Each line of the material that mentions the word "follows" is to be copied.
══ Input material ══
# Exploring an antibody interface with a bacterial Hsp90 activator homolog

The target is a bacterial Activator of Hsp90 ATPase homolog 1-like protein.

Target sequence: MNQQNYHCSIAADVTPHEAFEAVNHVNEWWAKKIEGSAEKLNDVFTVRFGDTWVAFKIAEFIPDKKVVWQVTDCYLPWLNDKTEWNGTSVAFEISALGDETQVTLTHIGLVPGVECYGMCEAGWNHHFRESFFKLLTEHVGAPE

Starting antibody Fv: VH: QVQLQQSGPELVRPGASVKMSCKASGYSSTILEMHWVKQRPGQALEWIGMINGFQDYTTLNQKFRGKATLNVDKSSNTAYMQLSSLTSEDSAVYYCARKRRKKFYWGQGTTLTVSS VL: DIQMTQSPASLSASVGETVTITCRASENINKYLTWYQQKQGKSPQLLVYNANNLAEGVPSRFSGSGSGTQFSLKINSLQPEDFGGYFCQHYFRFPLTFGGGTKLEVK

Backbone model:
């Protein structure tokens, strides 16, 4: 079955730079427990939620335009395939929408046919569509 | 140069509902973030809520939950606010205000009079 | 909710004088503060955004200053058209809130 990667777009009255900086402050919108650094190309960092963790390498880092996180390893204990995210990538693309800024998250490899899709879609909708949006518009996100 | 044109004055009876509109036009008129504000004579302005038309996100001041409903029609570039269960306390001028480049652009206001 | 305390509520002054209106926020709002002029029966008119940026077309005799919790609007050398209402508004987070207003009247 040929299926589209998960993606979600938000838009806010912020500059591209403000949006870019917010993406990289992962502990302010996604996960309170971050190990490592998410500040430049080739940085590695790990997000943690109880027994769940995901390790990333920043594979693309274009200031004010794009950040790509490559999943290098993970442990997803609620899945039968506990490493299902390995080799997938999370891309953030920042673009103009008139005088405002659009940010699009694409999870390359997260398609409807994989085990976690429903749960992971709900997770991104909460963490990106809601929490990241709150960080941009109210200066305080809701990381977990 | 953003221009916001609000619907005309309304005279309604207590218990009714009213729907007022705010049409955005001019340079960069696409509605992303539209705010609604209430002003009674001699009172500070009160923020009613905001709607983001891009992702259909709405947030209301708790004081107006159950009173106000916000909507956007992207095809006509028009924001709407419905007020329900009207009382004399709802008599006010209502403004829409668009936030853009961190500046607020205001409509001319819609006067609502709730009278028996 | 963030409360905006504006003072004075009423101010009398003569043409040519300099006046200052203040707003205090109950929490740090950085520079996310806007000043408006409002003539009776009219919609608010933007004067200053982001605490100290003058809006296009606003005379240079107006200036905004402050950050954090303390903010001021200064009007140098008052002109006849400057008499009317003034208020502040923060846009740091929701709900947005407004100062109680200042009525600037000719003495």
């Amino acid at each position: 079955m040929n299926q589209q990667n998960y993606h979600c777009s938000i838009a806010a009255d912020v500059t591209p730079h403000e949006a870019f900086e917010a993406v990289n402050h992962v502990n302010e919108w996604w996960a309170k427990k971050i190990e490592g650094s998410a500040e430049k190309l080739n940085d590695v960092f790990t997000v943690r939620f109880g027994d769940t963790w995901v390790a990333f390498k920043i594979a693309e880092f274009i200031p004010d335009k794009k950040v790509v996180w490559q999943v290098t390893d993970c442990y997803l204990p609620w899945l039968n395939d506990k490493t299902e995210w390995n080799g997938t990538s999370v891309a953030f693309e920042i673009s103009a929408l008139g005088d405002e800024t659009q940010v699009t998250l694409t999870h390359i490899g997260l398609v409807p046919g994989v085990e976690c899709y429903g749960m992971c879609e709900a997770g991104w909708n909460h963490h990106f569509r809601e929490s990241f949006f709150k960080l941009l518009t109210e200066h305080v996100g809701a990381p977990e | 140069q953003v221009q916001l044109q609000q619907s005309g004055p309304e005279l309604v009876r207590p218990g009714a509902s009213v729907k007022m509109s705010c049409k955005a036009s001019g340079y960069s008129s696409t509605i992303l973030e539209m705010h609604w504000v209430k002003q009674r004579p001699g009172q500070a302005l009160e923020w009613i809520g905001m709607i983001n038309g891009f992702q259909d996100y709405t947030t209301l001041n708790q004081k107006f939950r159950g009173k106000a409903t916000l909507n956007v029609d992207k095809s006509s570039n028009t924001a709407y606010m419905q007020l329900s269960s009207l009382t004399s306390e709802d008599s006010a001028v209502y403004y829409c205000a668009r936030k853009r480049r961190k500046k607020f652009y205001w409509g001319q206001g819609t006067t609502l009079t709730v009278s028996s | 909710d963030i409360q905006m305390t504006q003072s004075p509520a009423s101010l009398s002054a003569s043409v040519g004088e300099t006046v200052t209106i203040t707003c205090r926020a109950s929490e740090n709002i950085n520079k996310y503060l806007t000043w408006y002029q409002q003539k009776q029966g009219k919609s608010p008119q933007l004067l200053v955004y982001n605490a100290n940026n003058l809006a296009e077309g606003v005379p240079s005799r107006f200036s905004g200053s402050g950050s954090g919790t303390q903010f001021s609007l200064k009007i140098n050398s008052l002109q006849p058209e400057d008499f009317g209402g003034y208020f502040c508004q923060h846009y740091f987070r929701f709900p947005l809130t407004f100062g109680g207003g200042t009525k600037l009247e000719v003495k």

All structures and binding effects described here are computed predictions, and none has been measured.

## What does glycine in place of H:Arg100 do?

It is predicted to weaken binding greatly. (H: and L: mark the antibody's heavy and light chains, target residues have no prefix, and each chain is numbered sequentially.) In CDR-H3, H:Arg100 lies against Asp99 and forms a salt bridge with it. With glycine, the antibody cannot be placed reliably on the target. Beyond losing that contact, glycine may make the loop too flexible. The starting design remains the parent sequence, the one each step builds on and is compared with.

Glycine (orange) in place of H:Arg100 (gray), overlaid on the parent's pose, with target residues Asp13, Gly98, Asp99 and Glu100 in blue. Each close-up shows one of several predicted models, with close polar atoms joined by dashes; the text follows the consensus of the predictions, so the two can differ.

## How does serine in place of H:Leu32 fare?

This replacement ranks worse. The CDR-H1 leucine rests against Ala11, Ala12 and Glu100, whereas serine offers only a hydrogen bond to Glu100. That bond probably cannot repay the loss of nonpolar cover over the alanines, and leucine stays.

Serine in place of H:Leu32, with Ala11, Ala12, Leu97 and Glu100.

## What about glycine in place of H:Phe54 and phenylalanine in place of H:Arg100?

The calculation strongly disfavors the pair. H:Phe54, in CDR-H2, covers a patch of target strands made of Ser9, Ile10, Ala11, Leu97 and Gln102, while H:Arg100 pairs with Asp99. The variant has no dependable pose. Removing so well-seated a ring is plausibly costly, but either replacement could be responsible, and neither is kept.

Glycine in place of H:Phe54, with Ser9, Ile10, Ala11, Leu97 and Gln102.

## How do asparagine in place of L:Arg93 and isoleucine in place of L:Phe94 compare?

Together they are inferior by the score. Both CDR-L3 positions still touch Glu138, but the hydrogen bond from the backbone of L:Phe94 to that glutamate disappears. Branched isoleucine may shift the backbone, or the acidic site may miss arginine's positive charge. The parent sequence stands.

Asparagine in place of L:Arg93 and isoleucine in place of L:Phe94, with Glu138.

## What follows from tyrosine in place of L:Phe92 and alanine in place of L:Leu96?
═══
══ Input material ══
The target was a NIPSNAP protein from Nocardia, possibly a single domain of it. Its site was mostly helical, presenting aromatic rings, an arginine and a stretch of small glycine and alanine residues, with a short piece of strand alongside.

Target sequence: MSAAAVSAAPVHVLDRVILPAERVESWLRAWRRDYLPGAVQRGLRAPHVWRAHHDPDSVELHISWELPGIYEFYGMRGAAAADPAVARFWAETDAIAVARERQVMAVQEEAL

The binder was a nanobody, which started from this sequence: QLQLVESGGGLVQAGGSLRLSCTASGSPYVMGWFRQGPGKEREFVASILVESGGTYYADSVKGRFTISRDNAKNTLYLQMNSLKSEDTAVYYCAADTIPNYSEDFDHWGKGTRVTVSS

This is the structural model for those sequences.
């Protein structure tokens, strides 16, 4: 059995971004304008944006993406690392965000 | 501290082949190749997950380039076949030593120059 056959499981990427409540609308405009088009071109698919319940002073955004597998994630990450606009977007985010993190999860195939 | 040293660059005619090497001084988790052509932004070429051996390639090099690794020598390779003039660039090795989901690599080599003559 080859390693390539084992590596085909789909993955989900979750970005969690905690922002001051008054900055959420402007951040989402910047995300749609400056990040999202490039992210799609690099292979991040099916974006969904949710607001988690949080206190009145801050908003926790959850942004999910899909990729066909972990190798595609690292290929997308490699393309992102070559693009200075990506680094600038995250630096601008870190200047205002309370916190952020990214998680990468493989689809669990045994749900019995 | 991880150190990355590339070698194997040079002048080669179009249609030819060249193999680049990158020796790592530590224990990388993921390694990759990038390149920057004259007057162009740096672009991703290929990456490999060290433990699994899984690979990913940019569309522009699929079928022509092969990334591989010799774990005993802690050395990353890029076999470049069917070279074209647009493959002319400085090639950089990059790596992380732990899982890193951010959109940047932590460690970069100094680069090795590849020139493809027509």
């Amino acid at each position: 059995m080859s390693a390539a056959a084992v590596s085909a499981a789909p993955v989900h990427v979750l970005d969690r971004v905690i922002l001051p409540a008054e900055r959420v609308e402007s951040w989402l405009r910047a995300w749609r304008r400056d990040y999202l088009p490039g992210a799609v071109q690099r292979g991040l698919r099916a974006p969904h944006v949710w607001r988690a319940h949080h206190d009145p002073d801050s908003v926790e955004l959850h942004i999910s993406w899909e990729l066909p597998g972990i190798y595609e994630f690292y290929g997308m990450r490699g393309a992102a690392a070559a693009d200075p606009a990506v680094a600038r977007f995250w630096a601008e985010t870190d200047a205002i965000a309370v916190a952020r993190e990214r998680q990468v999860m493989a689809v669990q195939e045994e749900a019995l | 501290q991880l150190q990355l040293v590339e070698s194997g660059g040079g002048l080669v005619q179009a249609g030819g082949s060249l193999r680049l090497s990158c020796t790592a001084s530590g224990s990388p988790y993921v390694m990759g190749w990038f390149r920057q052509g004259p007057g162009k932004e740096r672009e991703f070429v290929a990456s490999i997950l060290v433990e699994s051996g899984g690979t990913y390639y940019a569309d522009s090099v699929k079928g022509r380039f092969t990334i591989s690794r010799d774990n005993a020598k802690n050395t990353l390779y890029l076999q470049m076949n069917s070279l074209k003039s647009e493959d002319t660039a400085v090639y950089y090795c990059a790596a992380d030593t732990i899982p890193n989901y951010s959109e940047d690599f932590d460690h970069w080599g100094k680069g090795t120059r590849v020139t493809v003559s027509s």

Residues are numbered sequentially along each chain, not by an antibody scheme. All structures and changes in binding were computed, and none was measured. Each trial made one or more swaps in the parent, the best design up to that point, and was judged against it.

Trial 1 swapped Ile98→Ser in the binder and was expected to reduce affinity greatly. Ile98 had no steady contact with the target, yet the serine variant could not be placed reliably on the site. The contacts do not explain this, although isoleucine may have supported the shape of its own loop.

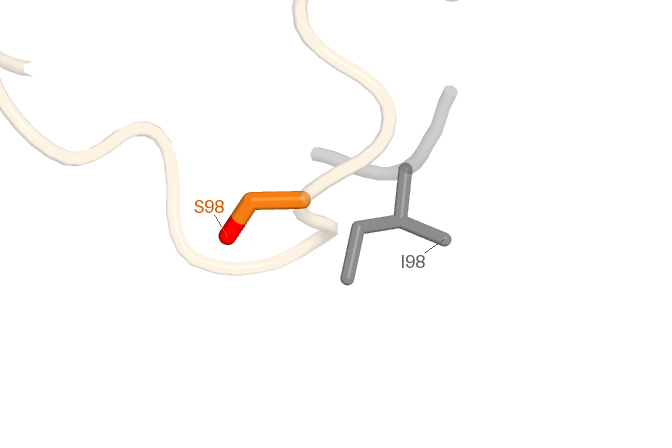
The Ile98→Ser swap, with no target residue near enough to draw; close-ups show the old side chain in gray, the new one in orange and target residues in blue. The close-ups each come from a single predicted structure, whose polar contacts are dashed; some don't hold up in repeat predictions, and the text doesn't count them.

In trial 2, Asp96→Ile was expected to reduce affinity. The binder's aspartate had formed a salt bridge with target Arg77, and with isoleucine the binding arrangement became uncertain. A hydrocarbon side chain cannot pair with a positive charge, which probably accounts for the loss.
═══
• [Task result]
Glycine (orange) in place of H:Arg100 (gray), overlaid on the parent's pose, with target residues Asp13, Gly98, Asp99 and Glu100 in blue. Each close-up shows one of several predicted models, with close polar atoms joined by dashes; the text follows the consensus of the predictions, so the two can differ.
## What follows from tyrosine in place of L:Phe92 and alanine in place of L:Leu96?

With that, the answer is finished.